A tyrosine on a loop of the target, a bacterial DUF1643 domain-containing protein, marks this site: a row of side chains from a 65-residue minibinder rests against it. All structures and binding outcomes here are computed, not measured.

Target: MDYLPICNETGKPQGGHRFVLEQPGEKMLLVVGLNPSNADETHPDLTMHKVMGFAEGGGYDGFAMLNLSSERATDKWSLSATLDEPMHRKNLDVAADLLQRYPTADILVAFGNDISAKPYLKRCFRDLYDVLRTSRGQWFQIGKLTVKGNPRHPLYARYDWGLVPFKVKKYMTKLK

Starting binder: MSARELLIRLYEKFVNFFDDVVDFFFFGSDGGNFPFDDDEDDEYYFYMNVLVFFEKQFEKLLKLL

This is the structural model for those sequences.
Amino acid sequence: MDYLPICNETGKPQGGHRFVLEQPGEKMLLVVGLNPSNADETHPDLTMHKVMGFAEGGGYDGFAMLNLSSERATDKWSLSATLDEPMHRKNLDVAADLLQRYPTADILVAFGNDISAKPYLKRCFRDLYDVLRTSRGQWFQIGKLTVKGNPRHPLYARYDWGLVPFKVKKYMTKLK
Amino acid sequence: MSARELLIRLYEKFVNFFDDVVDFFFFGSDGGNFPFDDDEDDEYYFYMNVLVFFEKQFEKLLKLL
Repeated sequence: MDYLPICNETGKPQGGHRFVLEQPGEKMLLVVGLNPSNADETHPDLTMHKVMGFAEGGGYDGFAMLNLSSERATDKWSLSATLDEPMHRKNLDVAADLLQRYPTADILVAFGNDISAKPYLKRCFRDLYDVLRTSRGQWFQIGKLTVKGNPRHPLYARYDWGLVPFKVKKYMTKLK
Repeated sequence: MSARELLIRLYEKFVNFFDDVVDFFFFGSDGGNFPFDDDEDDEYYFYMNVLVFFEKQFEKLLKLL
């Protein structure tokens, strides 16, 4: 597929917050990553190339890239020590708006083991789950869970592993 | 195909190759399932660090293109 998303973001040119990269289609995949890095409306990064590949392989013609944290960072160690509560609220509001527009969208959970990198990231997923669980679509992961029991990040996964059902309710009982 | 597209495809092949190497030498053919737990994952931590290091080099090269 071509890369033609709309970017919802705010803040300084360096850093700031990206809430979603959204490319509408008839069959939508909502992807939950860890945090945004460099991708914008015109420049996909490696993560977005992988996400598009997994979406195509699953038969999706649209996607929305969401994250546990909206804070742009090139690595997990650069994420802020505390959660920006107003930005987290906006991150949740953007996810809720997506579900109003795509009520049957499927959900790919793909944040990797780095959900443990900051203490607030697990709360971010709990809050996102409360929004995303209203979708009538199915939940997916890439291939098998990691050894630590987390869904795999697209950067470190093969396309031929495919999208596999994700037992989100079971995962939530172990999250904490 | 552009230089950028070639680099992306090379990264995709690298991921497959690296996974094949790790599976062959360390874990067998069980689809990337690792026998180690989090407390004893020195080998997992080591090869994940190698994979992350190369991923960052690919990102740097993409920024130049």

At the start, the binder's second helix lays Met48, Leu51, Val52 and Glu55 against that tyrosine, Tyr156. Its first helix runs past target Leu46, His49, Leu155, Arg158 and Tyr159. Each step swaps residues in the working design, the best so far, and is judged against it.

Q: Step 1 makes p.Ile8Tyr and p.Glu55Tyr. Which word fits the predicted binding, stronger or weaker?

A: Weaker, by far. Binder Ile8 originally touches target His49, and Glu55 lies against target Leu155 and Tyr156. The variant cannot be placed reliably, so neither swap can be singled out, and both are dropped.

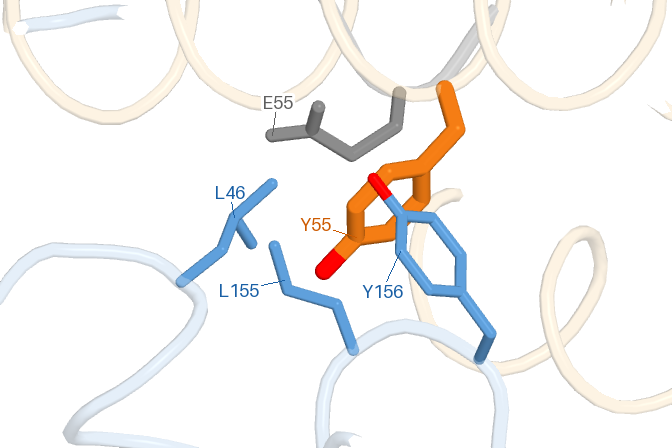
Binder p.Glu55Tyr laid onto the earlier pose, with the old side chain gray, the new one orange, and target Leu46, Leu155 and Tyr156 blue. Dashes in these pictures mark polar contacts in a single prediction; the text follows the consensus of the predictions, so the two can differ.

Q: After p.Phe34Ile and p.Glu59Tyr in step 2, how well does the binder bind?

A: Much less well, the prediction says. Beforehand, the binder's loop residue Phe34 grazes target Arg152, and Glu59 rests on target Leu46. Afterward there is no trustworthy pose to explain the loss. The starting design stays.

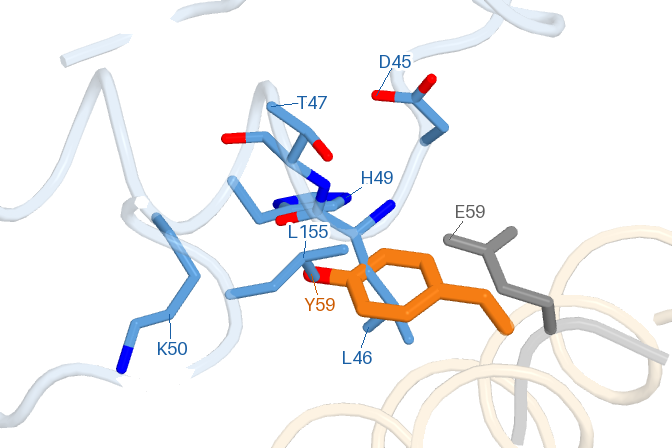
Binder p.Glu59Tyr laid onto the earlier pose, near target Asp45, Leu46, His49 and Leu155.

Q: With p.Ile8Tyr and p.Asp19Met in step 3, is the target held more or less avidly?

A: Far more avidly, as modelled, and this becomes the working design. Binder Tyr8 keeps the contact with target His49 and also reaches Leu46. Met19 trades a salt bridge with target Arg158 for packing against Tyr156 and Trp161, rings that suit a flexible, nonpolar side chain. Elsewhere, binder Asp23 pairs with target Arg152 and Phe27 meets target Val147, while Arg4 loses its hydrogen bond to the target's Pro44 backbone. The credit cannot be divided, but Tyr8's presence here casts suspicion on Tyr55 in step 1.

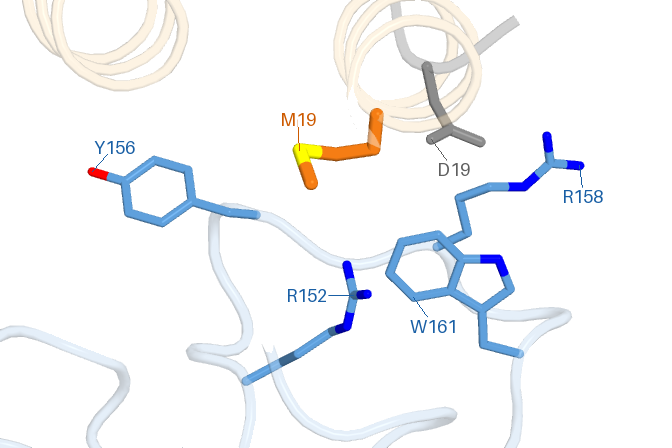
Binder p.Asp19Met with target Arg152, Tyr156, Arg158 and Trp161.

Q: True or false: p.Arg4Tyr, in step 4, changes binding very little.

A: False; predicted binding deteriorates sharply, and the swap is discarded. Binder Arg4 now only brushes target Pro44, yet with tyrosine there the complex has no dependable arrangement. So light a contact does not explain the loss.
____
Total up the lines in the listing above that include "MSARELLIRLYEKFVNFFDDVVDFFFFGSDGGNFPFDDDEDDEYYFYMNVLVFFEKQFEKLLKLL". Give the number by itself.

3